不就是越阳楼里遇到的“东方不败”么,我狠狠一愣神,想起风吹起帘子时的那份怪异,女子怎么会长了如此大的足呢,还有,大家闺秀怎会轻易收陌生男子的花?我暗骂自己粗心,湿了的衣衫已分不清是紧张出的汗水还是池水起的波浪。
“左手……左……”车内人发出最后的字句后,没了言语,似乎断气了。
疾解了困住的手,返身,轻道,“我的右手是用来穿衣睡觉摘花送女子的,而我的左手,才是用来杀人的。”他对我微笑,一步一路血地走过来,那笑容比山中清涧还要清澈,还要惊心动魄。
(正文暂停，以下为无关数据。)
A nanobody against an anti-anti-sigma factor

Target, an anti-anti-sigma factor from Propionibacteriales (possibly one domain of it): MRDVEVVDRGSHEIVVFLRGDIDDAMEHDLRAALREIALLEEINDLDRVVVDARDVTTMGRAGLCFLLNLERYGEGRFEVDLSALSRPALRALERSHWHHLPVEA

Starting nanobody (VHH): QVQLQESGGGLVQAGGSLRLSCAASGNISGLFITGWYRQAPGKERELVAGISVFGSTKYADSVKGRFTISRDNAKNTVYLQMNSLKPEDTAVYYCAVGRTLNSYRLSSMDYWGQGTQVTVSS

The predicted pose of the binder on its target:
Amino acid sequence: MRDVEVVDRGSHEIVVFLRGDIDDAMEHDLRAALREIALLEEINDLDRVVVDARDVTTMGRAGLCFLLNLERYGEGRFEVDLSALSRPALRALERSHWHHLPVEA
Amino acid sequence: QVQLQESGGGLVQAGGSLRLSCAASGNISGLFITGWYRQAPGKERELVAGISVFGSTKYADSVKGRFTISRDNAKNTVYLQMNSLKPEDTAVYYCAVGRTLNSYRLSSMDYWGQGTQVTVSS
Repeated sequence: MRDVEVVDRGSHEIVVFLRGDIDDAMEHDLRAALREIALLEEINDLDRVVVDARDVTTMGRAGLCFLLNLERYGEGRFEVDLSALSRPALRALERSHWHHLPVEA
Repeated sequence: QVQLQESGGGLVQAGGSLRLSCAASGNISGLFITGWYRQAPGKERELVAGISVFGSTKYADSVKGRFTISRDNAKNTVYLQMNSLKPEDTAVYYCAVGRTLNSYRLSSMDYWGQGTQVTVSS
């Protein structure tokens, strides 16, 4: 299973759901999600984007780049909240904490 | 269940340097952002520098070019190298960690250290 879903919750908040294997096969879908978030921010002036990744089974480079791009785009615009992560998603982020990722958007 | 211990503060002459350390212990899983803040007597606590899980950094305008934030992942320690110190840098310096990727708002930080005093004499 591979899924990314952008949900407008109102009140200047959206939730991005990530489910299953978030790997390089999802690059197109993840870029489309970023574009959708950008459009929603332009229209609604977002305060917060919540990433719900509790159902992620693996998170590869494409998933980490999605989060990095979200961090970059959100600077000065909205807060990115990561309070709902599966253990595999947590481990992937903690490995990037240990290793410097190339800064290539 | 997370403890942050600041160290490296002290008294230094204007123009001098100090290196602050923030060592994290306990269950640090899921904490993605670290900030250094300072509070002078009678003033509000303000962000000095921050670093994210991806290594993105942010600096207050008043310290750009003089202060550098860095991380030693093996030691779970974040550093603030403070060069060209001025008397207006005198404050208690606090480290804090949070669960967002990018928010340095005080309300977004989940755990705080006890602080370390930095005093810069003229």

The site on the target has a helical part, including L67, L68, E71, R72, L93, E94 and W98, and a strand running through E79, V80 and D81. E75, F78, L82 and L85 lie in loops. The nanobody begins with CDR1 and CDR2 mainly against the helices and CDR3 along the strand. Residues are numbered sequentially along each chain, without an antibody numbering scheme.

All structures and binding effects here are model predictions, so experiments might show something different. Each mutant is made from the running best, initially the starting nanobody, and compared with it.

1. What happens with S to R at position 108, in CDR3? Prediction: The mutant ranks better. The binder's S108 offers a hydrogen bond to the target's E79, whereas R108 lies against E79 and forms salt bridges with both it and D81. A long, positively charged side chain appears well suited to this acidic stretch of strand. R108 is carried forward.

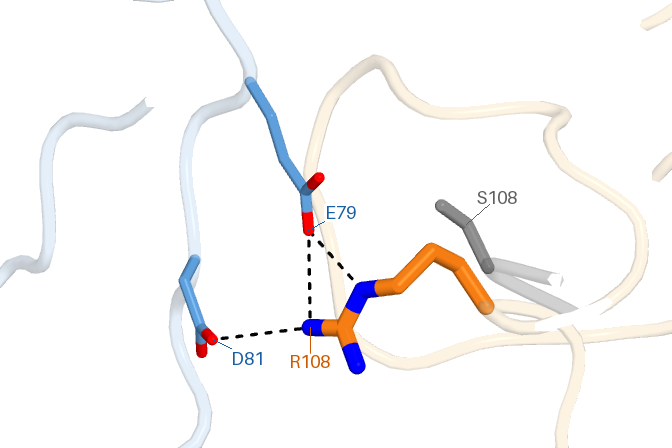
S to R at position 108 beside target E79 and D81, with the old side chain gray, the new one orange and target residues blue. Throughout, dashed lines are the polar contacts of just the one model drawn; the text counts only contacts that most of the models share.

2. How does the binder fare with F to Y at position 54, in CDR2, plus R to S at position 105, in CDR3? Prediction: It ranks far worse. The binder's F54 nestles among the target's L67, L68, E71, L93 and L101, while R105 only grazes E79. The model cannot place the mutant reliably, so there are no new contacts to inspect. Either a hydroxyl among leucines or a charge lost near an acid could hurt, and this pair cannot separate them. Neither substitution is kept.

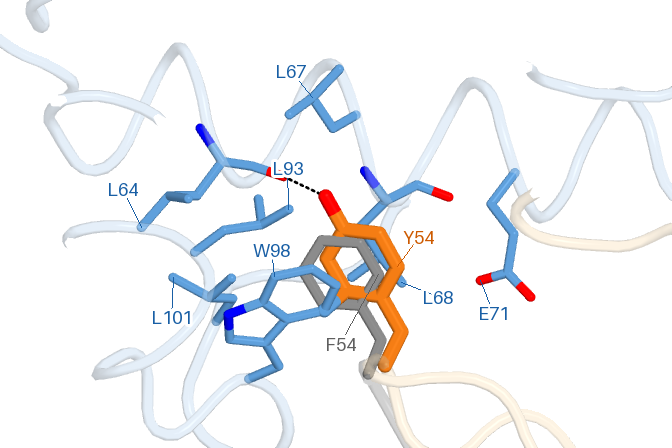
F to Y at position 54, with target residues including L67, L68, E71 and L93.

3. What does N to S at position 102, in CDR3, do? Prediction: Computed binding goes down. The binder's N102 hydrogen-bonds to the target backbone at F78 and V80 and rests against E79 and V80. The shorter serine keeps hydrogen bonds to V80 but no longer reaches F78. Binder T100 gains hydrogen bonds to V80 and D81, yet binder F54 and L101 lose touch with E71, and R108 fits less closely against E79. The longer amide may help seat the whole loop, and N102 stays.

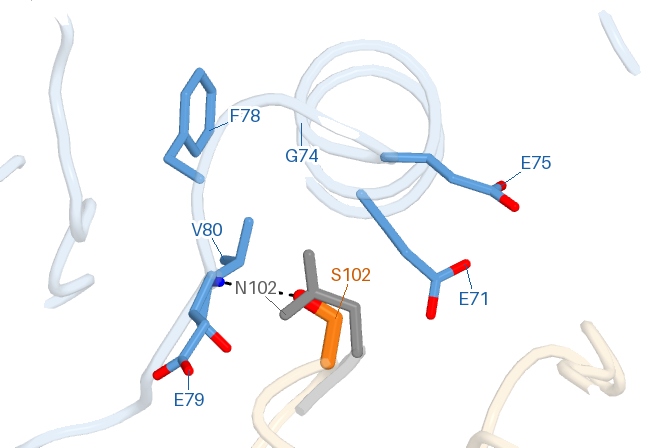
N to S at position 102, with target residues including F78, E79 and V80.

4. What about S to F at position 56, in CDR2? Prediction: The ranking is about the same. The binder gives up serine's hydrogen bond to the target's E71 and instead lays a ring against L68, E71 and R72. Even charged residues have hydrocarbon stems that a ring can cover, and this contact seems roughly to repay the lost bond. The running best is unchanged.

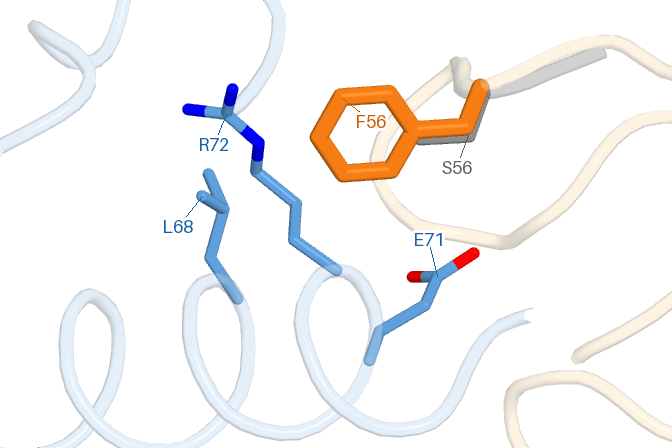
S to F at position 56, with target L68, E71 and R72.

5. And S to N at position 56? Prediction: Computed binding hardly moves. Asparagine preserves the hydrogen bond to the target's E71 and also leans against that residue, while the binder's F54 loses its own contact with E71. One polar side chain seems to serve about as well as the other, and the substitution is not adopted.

他折了经过的梨花枝,有些失血苍白的唇,单薄如刀削。疾站在我面前,只字未说,血迹斑斑的紫衫,他抬手,梨花素瓣染上了鲜红,牵起我的掌,柔柔地放入我的指间。
那双眼,黑白分明。
我心中一阵撼动。
接着,疾就毫无预兆地昏死过去……
我连忙跑上去接住他,想要努力支撑起疾的身体,可是奈何他那么大个人着实令我没法子拖他出池塘,疾的衣衫已然残破,鲜血开出一朵形状散漫的花朵,衬着红莲,像要有水底妖精浮上水面将他吞噬。
一咬牙,我环视马车前还在瑟瑟发抖的赶车人和名唤荷奴的小婢,提起“怨天”,看起来挺轻飘飘的长剑,要稳稳握在手还真费劲。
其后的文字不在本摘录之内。